◆ WHAT YOU WILL DO: Extract each line of the records below that contains the word "although".

◆ INPUT:
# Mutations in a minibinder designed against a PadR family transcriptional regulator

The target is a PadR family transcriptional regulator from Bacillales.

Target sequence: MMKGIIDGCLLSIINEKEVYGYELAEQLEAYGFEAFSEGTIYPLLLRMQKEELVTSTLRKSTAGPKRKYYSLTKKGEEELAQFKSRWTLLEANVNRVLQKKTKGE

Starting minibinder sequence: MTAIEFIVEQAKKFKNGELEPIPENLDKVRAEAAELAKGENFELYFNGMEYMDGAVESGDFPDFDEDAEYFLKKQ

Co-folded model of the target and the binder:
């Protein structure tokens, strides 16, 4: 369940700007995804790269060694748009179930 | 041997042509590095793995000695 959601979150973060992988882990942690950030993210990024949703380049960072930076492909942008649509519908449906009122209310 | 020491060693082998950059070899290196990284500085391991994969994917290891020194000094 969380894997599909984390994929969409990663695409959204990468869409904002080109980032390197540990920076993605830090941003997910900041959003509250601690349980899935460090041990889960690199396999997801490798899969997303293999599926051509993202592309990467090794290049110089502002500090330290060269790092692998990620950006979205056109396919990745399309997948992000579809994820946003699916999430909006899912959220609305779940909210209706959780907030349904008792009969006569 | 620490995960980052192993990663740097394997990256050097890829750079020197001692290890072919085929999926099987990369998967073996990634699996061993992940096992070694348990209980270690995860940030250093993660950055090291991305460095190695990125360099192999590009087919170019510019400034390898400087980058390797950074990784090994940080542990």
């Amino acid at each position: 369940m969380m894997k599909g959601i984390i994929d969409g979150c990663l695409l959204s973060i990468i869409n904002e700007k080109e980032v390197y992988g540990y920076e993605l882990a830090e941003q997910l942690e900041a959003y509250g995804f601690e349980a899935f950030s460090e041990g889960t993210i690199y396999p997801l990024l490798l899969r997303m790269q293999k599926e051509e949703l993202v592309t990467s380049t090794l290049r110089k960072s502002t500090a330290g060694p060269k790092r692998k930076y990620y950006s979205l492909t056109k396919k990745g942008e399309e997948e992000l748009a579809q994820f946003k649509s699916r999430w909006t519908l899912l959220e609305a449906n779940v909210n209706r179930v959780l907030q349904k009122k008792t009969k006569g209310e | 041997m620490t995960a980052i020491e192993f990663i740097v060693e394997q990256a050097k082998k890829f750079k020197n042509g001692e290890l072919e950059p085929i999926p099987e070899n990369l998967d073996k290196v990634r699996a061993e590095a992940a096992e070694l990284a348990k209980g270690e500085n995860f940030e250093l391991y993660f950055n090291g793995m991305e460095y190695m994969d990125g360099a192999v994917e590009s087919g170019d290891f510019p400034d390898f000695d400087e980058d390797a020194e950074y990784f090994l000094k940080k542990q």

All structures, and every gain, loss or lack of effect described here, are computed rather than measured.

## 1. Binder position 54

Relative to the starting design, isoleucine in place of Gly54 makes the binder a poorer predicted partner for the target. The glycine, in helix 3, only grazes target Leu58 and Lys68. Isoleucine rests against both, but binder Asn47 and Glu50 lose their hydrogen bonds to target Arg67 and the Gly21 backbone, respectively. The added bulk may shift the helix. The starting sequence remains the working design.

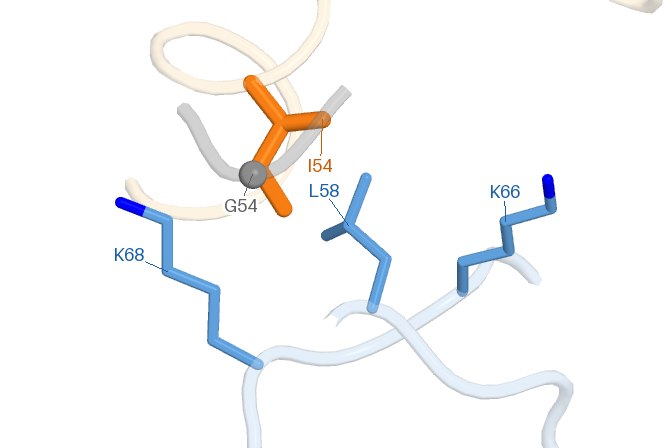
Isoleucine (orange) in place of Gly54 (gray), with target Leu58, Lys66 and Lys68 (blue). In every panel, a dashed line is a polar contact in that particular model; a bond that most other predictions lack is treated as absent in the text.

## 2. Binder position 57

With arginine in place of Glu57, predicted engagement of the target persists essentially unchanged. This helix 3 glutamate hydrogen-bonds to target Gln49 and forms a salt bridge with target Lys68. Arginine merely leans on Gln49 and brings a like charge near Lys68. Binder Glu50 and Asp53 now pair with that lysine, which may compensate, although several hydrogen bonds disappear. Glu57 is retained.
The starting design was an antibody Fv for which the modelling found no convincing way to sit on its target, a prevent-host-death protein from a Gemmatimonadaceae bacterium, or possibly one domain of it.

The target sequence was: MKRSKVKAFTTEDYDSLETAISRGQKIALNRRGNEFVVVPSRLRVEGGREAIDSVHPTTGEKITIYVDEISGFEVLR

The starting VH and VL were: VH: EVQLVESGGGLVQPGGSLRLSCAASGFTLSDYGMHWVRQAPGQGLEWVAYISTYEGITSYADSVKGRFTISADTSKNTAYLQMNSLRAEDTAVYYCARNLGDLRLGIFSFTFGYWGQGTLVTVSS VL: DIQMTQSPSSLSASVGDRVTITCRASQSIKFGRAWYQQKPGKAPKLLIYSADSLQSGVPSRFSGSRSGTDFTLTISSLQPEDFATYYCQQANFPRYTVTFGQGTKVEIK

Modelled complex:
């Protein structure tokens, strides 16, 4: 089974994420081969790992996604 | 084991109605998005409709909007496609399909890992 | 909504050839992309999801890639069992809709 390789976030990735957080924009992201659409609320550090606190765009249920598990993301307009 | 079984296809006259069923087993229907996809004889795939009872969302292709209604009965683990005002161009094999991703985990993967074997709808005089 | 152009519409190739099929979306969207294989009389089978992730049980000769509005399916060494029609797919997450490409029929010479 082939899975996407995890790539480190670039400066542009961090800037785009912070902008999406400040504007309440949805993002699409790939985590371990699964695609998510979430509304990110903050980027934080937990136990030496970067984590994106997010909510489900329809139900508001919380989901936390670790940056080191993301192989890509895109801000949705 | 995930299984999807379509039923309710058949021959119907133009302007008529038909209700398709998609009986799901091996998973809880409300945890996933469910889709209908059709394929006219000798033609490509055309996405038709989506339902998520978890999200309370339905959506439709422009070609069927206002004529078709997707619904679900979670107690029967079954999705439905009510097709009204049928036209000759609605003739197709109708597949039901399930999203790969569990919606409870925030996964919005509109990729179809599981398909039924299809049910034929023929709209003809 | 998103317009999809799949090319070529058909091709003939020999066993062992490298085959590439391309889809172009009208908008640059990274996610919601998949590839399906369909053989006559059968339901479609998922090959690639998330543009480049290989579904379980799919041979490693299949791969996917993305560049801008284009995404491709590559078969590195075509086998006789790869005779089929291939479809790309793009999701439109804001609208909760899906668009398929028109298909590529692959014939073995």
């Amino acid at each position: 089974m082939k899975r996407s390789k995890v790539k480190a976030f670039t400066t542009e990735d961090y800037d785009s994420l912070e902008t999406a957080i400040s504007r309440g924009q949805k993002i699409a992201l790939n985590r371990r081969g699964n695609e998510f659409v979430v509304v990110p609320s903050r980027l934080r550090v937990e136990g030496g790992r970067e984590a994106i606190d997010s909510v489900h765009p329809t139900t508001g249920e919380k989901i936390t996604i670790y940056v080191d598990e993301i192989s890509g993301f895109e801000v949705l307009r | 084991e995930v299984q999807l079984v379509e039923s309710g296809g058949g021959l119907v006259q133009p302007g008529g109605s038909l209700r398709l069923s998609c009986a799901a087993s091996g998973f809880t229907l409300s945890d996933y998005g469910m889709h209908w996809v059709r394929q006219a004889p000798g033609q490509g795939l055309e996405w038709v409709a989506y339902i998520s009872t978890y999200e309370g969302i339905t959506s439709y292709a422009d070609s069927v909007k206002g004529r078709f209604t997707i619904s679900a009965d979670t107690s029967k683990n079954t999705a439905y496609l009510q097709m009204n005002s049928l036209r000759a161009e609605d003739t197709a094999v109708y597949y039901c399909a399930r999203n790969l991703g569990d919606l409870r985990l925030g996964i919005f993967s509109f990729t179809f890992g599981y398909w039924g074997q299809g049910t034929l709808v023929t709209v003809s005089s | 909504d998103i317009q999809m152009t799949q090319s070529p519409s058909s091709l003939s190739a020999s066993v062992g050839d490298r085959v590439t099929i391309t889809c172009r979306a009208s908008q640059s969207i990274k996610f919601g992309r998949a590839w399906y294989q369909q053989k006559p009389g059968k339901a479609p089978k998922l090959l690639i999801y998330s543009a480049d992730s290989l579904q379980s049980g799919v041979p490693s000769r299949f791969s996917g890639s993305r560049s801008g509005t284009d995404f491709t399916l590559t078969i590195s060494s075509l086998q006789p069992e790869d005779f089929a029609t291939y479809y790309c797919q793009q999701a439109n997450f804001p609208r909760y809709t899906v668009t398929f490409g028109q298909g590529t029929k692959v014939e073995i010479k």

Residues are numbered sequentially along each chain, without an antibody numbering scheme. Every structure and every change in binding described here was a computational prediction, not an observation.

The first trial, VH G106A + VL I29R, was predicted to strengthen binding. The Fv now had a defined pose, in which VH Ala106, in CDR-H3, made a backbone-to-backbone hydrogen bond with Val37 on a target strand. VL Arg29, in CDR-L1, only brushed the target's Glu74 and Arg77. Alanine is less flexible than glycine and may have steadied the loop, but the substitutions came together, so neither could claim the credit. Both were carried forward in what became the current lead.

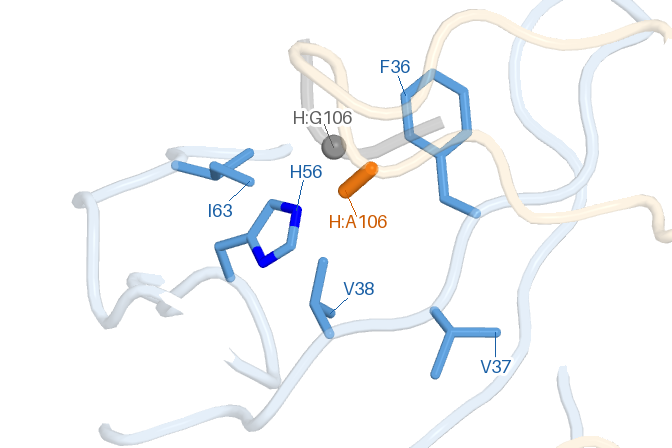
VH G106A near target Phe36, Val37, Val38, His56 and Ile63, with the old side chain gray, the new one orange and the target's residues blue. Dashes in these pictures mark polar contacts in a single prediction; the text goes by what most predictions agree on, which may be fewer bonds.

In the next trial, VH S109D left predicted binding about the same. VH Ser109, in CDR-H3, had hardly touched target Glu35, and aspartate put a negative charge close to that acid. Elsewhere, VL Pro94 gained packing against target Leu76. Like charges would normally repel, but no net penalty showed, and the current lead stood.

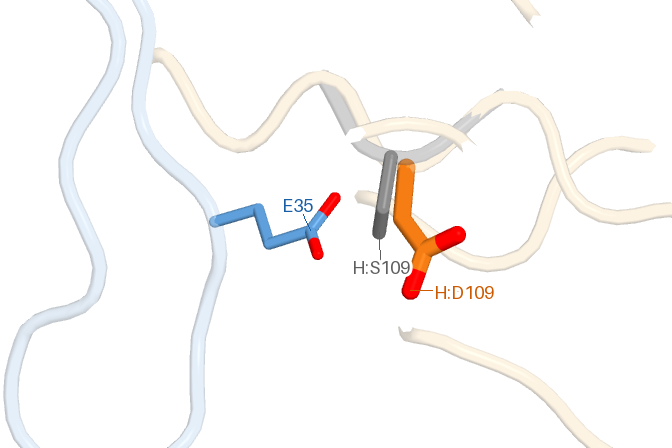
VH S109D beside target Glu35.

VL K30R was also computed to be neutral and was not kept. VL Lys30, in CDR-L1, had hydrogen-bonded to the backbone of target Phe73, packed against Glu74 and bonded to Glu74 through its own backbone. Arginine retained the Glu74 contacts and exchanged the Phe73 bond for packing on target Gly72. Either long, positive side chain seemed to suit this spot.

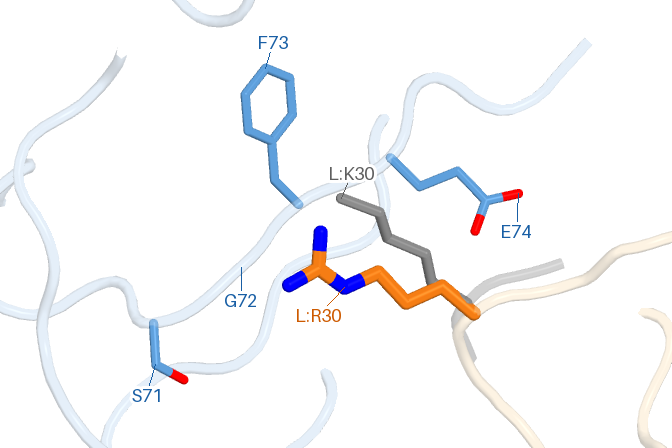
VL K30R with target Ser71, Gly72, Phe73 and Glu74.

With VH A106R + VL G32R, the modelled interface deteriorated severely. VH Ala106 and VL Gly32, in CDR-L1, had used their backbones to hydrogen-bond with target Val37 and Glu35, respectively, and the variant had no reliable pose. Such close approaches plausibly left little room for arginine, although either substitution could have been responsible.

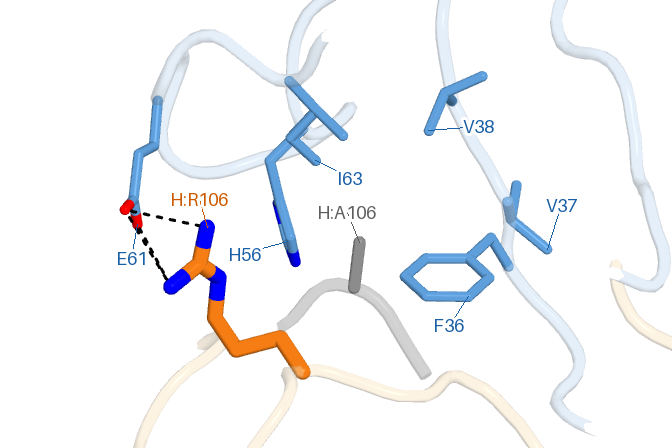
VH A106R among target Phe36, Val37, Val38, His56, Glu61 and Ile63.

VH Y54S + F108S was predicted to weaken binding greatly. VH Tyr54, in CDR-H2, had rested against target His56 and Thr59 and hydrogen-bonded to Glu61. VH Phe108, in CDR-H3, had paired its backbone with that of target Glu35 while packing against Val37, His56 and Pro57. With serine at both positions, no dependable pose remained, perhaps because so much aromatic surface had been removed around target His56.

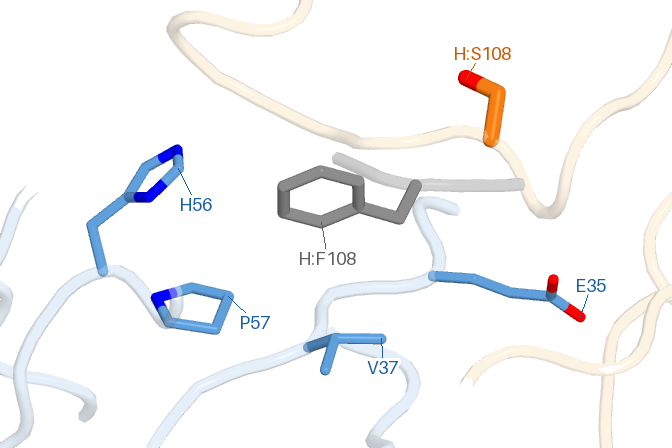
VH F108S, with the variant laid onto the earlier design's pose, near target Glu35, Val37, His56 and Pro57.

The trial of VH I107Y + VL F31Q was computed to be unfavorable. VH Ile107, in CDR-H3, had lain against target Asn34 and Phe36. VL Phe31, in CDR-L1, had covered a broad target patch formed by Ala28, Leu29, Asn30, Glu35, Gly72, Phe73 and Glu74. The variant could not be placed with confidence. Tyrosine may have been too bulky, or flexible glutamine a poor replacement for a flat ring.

◆ SOLVED EXERCISE:
With arginine in place of Glu57, predicted engagement of the target persists essentially unchanged. This helix 3 glutamate hydrogen-bonds to target Gln49 and forms a salt bridge with target Lys68. Arginine merely leans on Gln49 and brings a like charge near Lys68. Binder Glu50 and Asp53 now pair with that lysine, which may compensate, although several hydrogen bonds disappear. Glu57 is retained.
With VH A106R + VL G32R, the modelled interface deteriorated severely. VH Ala106 and VL Gly32, in CDR-L1, had used their backbones to hydrogen-bond with target Val37 and Glu35, respectively, and the variant had no reliable pose. Such close approaches plausibly left little room for arginine, although either substitution could have been responsible.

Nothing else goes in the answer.